After this ruling the case was quickly settled. Lucero thus reminds us that intangible property interests in any form can be levied upon and sold at an execution sale. See Gutierrez v. Bernard, 27 A.D.3d 377 (1st Dep’t 2006) (“intangible property—here the contract to purchase the cooperative apartment—may be subject to execution”); Carbo Indus. Inc. v. Alcus Fuel Oil Inc., 46 Misc. 3d 726 (Sup. Ct. Nassau County 2014) (“’intangible interests . . . are subject to levy and are infinite in their variety’”) (quotingHotel 71 Mezz Lender LLC v. Falor, 14 N.Y.3d 303, 312 (2010) (quoting D. Siegel, New York Practice § 487)); see alsoWoodgate v. Fleet, 44 N.Y. 1 (1870) (reversionary interest in real estate may be the subject of levy and sale upon execution even though the extent of such interest cannot be ascertained at the time of such sale and the reversion is contingent upon the happening of events that may never occur).

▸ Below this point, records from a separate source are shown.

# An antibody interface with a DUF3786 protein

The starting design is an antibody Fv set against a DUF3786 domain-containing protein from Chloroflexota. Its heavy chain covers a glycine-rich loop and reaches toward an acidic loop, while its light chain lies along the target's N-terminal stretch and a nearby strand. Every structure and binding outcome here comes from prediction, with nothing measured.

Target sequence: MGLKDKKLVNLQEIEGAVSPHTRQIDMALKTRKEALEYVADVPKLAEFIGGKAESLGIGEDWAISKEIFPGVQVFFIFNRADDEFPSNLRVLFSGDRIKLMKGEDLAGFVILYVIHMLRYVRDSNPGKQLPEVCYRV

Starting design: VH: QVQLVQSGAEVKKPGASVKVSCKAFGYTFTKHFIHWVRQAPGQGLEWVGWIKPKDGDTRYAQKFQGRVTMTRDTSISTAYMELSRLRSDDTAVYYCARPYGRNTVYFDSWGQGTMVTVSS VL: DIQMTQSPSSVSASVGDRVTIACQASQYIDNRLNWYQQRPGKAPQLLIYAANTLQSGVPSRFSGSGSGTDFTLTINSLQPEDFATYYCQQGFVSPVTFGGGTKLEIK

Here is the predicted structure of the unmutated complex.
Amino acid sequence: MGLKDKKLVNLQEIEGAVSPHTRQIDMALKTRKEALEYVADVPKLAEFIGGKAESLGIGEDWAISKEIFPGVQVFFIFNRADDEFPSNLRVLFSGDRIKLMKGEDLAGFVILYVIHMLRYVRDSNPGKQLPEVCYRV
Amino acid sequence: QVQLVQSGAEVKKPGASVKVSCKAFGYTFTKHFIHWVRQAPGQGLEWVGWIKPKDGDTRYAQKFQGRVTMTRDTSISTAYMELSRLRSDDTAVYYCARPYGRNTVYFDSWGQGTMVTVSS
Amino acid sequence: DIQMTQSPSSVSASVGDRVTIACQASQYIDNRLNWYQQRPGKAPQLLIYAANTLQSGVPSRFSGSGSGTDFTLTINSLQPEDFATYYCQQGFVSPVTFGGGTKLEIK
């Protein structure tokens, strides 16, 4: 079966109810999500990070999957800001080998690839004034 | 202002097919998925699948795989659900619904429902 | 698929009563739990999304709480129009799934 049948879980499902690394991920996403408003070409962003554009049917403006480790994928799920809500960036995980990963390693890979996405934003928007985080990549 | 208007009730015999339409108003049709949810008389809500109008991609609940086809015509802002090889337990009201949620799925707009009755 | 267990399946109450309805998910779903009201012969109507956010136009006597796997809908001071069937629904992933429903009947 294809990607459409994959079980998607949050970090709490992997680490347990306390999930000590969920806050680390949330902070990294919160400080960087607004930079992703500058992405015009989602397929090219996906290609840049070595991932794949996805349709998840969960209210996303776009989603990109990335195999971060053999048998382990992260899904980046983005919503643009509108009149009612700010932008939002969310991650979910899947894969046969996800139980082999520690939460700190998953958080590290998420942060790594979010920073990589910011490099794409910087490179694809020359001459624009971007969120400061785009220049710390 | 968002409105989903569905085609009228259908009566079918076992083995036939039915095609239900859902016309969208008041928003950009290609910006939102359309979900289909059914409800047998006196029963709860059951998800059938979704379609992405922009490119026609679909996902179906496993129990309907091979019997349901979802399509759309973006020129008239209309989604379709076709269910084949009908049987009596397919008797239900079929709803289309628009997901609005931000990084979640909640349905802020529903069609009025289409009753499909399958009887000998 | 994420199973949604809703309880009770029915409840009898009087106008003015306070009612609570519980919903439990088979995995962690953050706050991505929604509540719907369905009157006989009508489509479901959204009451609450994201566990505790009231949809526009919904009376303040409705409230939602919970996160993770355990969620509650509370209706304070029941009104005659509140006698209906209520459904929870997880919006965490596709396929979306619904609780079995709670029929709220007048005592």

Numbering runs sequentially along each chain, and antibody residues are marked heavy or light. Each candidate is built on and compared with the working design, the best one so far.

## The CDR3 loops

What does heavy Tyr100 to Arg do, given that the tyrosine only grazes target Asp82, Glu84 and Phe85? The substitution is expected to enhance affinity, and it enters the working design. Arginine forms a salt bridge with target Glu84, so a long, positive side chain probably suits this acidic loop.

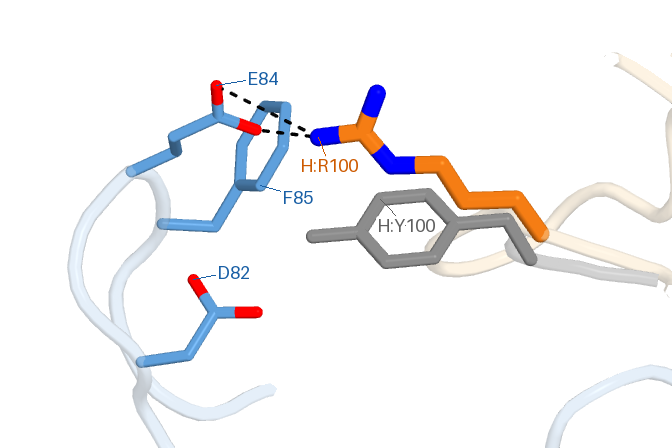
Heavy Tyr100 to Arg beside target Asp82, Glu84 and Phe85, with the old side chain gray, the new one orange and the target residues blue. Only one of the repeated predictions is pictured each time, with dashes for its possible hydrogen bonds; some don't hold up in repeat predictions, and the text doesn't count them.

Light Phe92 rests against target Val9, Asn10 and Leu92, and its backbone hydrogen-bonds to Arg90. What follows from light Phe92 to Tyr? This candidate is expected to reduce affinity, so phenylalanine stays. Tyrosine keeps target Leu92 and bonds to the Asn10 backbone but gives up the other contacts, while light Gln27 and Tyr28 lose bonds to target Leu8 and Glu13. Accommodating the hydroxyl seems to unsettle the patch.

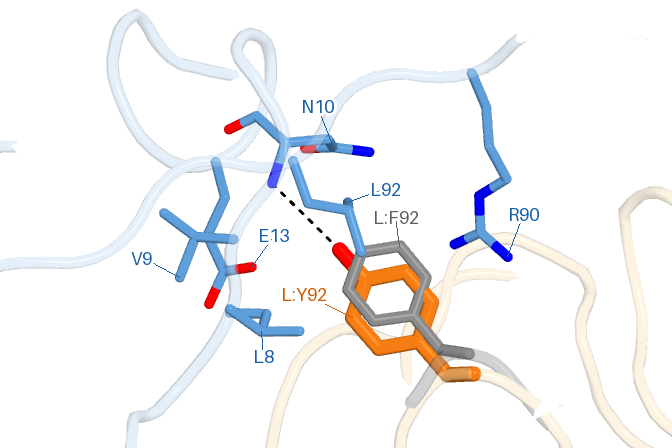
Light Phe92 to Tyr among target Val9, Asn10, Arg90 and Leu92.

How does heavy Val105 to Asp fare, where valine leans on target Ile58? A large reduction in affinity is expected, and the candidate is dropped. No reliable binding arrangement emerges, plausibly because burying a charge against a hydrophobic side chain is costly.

That the Sheriff or Marshal does not have physical possession of share certificates or other indicia of the debtor’s interest should not normally be an impediment. See Manhattan Taxi Serv. Corp. v. Checker Cab Mfg. Corp., 253 N.Y. 455, 459 (1930) (Cardozo, Ch. J.) (“the requirement of view and presence [at an execution sale] is not [not] so absolute as to admit of no exception. The need for some exceptions and their range must depend upon considerations of policy and fairness that cannot be formulated with precision in advance of the event. [For example] an inspection may be useless, as upon a sale of bonds or shares of stock.).”

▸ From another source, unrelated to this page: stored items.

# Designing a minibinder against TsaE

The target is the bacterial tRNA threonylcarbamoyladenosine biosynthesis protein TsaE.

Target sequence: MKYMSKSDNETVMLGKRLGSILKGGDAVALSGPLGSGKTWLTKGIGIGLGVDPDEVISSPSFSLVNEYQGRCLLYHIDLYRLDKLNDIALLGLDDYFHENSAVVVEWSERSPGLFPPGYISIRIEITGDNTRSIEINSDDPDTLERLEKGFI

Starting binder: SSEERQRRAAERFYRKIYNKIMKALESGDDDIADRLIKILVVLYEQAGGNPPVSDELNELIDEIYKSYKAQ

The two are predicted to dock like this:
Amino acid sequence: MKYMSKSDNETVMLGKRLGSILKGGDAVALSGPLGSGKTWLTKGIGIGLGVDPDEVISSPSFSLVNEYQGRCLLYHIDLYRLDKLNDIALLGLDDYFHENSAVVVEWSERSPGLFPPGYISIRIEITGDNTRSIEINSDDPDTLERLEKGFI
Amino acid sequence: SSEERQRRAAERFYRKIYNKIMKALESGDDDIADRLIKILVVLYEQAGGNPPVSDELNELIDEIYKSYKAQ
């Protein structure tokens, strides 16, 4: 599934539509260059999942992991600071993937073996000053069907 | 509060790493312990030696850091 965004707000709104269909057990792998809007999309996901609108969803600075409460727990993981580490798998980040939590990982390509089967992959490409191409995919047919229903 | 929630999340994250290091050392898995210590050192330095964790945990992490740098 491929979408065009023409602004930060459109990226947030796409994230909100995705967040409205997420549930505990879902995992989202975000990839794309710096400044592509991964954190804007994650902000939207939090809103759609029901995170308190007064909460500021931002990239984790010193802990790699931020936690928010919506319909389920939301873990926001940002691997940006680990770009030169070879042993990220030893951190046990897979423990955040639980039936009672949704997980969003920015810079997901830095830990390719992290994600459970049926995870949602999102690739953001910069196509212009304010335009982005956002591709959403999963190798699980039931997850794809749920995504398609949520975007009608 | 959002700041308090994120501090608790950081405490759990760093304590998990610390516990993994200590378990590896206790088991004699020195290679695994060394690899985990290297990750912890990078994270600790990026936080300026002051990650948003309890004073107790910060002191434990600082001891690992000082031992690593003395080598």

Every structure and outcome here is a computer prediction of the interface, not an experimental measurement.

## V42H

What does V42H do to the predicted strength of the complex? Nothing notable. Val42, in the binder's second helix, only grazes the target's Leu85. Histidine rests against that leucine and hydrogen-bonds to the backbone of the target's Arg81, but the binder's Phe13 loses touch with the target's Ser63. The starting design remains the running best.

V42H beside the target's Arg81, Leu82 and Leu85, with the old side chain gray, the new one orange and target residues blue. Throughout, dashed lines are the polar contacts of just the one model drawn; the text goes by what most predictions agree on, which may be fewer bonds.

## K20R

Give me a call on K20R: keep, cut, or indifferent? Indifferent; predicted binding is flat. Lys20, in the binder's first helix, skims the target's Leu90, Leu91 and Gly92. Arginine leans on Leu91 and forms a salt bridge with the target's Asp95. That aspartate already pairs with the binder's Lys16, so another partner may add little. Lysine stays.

That an asset may be encumbered, subject to other liens or claims, or is contingent and speculative in value, is not an impediment either. Whoever purchases the asset (which may be the judgment creditor by credit bid) takes the asset subject to superior interests and the risks inherent in an execution sale. Professors Siegel and Connors aptly describes this as the “stand-in-the-shoes rule.” D. Siegel & P. Connors, New York Practice § 488, at 931 (6th ed. 2018). In the end, a judgment creditor is entitled by execution on his judgment to force a sale of any asset in which he believes the judgment debtor may have an interest and he thinks may have value. Id. § 487, at 926-27.
It is not up to a Marshal or Sheriff to make a determination whether an execution sale is worth the judgment creditor’s trouble and expense. Nor should the judgment debtor be in a position to complain.